Naloxone(Drug information on naloxone) hydrochloride (Narcan and generics), an opioid antagonist that is used intravenously to reverse adverse effects of excessive opioid administration, has been used successfully given orally to manage opioid-induced constipation. When given via the oral route, naloxone has a very high first-pass hepatic metabolism. This route allows pharmacologic doses of naloxone to reach the opioid receptors in the bowel that cause constipation, without leading to significant plasma levels of the drug that would reverse any analgesic effects of the opioid.

In a small study, Dr. Foss said, oral naloxone doses that caused a laxative response ranged from 1 to 16 mg in patients who had been receiving opioids at a dose of 49 to 53 morphine(Drug information on morphine)-equivalent milligrams intramuscularly. Opioid withdrawal was seen in one patient at naloxone doses higher than 12 mg.

In a controlled study by N. P. Sykes [Palliative Medicine 10(2):135-144, 1996], patients received an oral naloxone dose of 0.5% to 80% of the daily morphine equivalent dose (1 to 20 mg of naloxone for 40 to 600 mg of oral morphine).

Higher naloxone doses (more than 10% of the total equivalent morphine dose) had a laxation response, in a dose-dependent manner. However, in those patients receiving naloxone at a rate more than 20% of the morphine dose, adverse effects occurred, ranging from abdominal colic attributed to laxation, to symptoms of opioid withdrawal syndrome in patients who received the highest naloxone percent doses.

Dr. Foss concluded that there is a relatively narrow therapeutic window for effective dosing of oral naloxone to manage opioid-related constipation. Nalbu-phine glucuronide, an agent with both opioid agonist and antagonist activity, also showed a narrow therapeutic window when similarly used to manage constipation, he said.

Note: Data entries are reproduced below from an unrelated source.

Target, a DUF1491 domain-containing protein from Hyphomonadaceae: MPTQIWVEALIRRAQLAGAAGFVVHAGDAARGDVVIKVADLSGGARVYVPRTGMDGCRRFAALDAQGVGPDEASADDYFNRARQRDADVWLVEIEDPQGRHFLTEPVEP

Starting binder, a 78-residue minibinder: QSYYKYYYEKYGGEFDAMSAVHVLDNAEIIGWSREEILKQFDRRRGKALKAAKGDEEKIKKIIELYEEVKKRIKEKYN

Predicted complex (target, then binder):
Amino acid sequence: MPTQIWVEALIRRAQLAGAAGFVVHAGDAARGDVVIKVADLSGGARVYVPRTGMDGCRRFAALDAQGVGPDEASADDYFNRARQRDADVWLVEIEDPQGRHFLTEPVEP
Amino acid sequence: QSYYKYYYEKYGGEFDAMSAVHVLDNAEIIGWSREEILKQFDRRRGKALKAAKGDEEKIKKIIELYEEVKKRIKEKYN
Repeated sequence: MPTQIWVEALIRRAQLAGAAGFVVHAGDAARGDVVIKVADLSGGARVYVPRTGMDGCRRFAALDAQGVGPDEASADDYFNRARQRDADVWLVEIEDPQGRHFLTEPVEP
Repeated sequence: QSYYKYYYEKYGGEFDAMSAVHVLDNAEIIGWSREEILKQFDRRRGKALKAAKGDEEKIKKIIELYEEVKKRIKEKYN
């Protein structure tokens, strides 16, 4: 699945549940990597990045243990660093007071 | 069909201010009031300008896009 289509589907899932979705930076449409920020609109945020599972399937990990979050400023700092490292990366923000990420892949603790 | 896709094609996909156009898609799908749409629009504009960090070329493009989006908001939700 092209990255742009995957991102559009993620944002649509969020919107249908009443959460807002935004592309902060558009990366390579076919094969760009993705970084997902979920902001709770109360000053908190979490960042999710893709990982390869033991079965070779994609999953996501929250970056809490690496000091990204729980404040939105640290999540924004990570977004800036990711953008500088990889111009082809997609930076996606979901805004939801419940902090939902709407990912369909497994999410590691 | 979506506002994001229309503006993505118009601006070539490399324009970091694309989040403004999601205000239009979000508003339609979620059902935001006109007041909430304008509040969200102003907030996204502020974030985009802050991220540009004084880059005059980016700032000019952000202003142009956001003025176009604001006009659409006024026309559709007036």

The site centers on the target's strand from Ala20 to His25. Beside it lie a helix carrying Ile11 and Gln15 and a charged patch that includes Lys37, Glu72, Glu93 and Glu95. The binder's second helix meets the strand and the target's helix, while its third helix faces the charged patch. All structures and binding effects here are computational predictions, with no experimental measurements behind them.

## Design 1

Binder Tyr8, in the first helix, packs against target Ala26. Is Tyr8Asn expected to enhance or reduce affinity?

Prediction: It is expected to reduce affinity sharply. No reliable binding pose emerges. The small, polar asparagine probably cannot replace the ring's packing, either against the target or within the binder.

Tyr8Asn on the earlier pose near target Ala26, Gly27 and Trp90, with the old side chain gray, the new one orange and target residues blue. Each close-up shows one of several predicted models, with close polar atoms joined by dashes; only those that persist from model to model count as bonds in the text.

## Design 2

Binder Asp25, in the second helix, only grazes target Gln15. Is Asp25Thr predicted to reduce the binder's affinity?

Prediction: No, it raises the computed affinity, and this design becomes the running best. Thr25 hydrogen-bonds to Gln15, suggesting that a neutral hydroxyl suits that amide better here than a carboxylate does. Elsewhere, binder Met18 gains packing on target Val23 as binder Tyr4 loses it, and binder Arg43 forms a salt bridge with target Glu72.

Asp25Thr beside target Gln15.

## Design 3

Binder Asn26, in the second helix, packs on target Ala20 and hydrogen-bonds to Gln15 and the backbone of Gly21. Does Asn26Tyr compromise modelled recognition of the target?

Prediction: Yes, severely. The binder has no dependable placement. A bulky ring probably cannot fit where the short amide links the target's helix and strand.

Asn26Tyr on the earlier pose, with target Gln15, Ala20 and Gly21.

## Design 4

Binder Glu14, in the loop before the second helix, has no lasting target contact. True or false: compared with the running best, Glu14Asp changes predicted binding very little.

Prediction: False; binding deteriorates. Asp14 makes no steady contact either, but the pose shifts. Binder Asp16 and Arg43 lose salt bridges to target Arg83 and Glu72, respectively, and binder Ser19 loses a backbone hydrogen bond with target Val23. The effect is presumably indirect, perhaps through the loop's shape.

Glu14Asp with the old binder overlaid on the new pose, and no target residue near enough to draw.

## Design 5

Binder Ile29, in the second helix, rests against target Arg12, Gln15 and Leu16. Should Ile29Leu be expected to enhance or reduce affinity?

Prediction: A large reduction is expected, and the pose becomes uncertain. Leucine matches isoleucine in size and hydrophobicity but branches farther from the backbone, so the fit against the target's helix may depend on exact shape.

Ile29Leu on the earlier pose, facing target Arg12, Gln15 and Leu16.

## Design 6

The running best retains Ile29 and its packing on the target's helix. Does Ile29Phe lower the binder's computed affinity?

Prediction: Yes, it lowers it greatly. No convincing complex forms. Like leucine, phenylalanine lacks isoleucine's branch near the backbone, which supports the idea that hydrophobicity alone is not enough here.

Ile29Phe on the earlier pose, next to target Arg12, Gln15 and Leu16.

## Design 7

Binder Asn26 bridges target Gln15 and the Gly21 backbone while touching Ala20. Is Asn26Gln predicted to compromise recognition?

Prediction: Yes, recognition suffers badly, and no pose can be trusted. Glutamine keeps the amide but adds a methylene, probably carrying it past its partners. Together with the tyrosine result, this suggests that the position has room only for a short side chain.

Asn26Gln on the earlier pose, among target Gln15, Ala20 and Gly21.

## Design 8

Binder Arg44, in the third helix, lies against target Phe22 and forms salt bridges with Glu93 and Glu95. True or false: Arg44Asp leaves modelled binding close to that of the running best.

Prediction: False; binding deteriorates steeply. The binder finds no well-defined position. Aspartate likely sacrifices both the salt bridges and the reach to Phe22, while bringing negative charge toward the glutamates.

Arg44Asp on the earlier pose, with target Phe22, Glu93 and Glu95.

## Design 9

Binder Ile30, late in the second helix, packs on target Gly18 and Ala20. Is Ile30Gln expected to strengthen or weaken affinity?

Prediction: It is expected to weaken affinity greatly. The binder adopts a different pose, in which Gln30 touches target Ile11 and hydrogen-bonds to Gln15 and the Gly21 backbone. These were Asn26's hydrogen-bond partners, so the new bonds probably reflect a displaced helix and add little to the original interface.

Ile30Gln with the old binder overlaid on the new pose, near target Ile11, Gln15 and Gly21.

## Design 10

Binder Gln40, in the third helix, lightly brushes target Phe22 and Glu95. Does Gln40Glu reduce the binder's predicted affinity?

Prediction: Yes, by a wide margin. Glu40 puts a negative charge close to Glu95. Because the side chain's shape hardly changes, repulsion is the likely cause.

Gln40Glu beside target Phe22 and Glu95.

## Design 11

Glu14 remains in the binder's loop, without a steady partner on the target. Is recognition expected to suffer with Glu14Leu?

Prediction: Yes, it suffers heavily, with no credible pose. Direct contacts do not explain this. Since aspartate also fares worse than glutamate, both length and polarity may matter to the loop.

Dr. Foss has been studying a newer quaternary opioid antagonist, methyl-naltrexone, to selectively inhibit opioid receptor binding in the gut without producing systemic opioid antagonism. The methylated molecule has lower lipo-philicity, which results in less drug being absorbed across the GI mucosa.

In studies to date with normal volunteers and with people on methadone(Drug information on methadone) maintenance, methylnaltrexone has been shown to normalize delayed gastrointestinal transit stemming from opioids and to produce a rapid laxative effect without causing systemic opioid withdrawal, Dr. Foss commented.